还未等他开口,那女子已经含泪笑了:“谢小将军,别来无恙。”
那清俊男子手指一点,仿佛打开某个封印,无数画面纷至沓来。脑海翻滚着,钝痛不止,但谢清宁也缓缓笑了,他终于,回忆起来了。
长安与谢清宁初见的时候,还是个女娃娃。
小少年一身白衣胜雪,像极了她爱吃的糯米糕。
于是宫宴结束后她去堵他。
“谢清宁!陪本公主玩一会~”
“我才不要陪一个小丫头摘花,无趣。”小少年转身就走。
“谢清宁!谢清宁!”她人小腿短,索性坐下来哭了,“谢清宁呜呜呜…”
旁边的宫女跪了一地。
“呜呜呜我想吃糯米糕……”她本是假哭,现今倒有些饿了。
“给你。”面前出现一株桃花,“诺,从最高的一棵树上摘的。”
“啊?”长安楞楞地抬起头,脸颊还挂着泪珠。
“别哭了,小丫头果然烦人。哼。”少年把花塞到她手里,拿袖子胡乱给她擦眼泪。
她握着那株桃花,不知怎么突然失了言语。
他果然像糯米糕。她想。
从那以后,长安就缠上了谢清宁,成日跟在他身后。连皇上看了也打趣:“这哪里是皇家公主,莫不是这谢家小子的亲妹妹吧?”

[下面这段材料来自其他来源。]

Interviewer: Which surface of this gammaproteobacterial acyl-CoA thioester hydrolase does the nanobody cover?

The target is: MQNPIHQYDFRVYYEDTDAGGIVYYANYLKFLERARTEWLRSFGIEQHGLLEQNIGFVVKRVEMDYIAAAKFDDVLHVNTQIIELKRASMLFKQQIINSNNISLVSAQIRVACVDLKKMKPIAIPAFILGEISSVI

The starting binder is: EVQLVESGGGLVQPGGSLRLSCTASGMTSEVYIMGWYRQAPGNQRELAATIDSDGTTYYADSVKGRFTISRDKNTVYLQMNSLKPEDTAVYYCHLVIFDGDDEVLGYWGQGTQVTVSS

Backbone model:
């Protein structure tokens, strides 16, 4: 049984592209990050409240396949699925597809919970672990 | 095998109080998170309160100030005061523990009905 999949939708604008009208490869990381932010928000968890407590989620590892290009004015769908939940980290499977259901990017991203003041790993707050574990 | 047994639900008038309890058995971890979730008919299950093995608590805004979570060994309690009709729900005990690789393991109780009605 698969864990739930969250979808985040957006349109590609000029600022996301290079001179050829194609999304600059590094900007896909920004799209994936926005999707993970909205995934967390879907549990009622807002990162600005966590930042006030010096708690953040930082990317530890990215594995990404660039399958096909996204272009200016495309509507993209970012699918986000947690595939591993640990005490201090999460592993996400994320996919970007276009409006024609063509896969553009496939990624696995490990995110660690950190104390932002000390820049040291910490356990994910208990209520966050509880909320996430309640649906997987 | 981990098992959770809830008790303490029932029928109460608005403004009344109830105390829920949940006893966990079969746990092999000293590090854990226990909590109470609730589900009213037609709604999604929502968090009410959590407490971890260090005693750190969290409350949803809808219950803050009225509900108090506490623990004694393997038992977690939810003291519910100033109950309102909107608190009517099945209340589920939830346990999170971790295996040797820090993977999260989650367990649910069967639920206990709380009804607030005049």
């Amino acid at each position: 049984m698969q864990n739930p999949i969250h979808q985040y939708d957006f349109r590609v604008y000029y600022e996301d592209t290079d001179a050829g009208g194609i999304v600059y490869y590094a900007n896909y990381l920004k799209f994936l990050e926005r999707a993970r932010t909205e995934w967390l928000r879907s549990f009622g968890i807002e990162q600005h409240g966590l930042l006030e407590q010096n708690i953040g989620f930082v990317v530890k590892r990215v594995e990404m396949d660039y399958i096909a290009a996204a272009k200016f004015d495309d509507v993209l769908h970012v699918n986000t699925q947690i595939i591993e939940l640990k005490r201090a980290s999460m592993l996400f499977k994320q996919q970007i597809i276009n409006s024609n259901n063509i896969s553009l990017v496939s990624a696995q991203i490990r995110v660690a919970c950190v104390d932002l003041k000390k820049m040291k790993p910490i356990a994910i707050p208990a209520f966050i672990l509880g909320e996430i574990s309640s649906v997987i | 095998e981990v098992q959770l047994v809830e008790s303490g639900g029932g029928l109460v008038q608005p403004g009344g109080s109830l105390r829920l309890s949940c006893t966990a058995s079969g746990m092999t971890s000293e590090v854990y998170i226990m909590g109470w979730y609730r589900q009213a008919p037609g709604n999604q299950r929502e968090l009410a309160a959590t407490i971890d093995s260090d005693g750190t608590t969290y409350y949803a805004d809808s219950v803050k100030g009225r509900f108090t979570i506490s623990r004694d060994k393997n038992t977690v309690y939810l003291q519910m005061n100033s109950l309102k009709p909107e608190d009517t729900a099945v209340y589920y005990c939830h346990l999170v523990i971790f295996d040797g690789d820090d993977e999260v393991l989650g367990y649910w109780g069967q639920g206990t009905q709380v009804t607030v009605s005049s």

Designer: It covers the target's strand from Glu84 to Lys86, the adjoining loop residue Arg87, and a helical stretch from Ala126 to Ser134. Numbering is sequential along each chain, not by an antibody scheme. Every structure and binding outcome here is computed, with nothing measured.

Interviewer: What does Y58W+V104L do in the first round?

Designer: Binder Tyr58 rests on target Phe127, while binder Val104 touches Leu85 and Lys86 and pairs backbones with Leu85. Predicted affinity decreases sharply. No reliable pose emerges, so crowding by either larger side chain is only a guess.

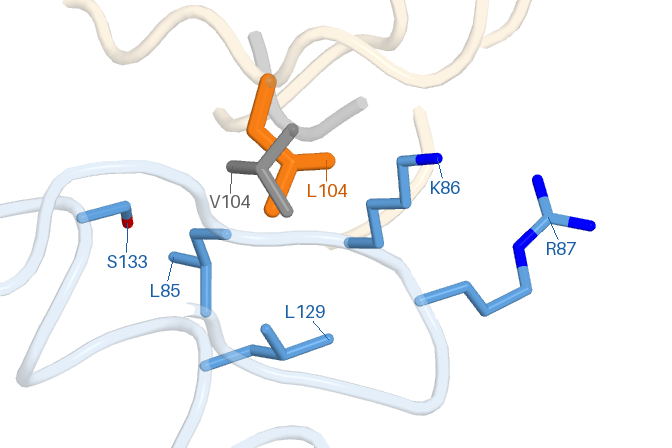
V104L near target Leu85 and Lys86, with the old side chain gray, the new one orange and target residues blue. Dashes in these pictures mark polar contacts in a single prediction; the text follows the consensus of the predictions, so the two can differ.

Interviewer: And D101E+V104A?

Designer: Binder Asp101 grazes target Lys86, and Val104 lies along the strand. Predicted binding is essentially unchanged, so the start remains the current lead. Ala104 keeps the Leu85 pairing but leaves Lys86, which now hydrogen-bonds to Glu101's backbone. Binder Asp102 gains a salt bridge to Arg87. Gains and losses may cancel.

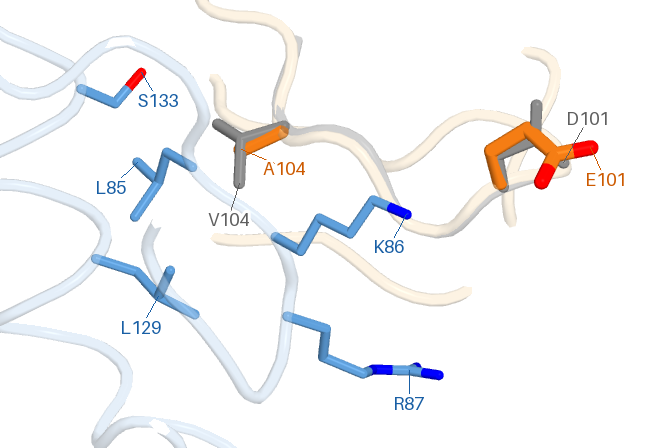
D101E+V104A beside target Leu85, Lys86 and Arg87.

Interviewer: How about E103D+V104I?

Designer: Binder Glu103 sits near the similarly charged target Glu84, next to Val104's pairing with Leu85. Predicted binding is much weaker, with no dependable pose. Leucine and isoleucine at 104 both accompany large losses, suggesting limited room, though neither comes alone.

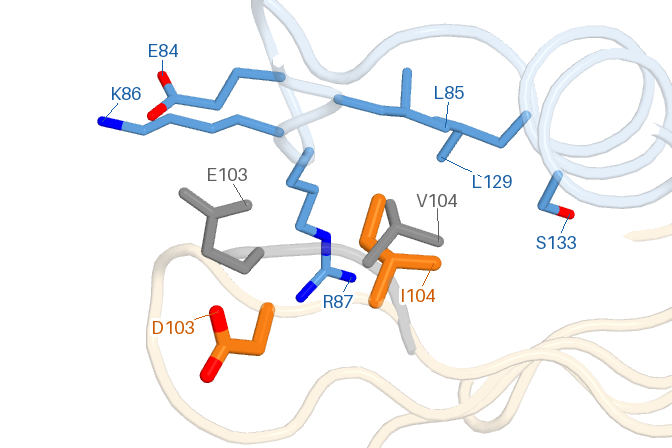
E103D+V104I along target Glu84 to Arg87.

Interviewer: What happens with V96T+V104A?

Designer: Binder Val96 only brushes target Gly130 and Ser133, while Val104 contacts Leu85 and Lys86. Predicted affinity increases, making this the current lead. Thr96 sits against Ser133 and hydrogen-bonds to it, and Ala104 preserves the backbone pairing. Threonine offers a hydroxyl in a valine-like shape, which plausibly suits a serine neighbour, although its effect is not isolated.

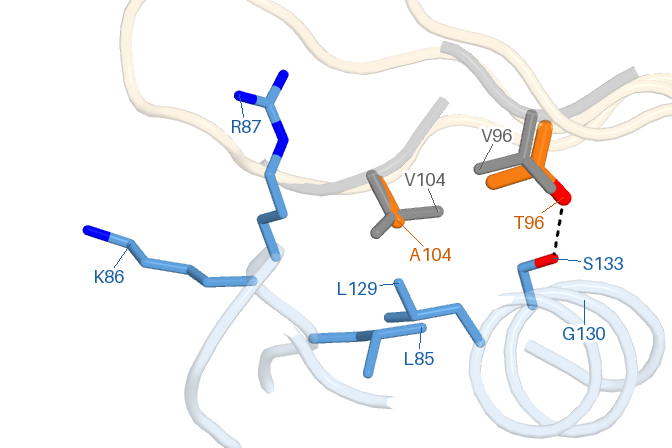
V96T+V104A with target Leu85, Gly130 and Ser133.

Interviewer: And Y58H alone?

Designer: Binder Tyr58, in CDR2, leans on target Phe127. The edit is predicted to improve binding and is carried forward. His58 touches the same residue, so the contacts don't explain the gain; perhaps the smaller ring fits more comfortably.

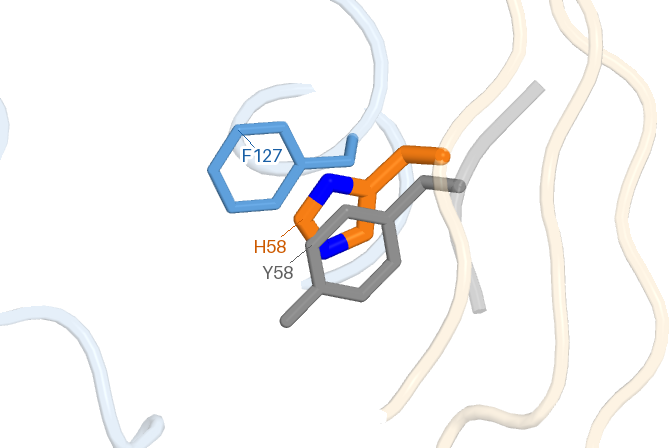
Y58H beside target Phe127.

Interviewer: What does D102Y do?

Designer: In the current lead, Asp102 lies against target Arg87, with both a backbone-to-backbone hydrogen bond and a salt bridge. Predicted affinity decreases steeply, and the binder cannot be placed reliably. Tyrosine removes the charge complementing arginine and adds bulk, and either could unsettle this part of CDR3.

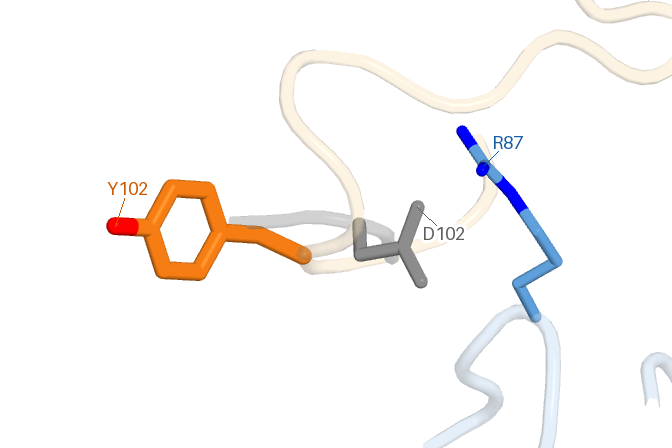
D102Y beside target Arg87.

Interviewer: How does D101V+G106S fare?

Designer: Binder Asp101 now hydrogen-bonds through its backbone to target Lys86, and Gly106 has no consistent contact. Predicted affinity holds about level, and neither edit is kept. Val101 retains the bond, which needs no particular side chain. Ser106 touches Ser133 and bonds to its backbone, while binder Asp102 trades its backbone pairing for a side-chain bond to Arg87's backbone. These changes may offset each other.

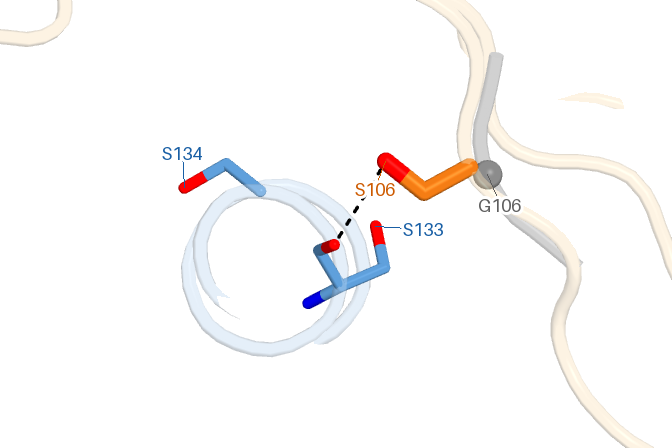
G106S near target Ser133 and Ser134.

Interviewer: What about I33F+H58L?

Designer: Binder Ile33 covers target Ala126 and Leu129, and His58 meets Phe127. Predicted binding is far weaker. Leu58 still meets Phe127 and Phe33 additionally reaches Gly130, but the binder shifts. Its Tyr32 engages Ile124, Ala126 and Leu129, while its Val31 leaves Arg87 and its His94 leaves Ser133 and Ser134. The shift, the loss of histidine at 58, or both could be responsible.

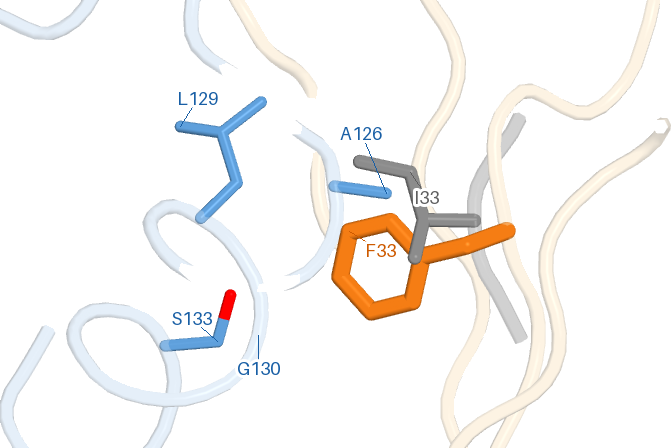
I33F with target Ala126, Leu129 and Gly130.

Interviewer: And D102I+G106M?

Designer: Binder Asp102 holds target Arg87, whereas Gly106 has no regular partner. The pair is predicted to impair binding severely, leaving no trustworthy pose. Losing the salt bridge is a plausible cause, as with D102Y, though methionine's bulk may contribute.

少年时光总是飞快,长安已经从一个小娃娃抽条成了娉婷少女。
她再不能肆意玩耍,每天爬起来总有一群女官嬷嬷们在等着教导她宫规、礼仪。而谢清宁,也到了子从父业的年纪,要上战场了。
“谢清宁!”她担忧地戳戳他,“你要小心啊。”
“知道了知道了,你今日说了多少遍了。”白衣少年不耐烦地答着,指尖却轻柔地拂去了落在她发顶的花瓣。
“哼!你敢不耐烦,我再不要和你说话了!”
“诶!长安?公主殿下?小姑奶奶!我错了小姑奶奶!”
“诶!你别走啊!我真错了……”
谢清宁从军几年,带兵参与大大小小战役从未有败绩,皇上亲赐他卫国将军称号,并将长安长公主赐婚与他,谢国公府一时风光无两。
第二年,皇上驾崩,太子继位,国丧三年。册长安为大长公主,婚期推至三年后。
三年间,谢清宁平定南诏战乱数起,并收服突厥各大部落,谢家军名声大噪。而他与长安的婚期也将近了。
“谢清宁,这次要打多久啊?”小姑娘悄悄溜出宫送他。
“一场小叛乱,至多三个月就回。”谢清宁将斗篷给她盖得严严实实,“快回去!宫外多危险。”
“知道啦,我有暗卫的。”长安皱皱鼻子,“你快去吧,千万保重哦!记得不准掉一根头发!”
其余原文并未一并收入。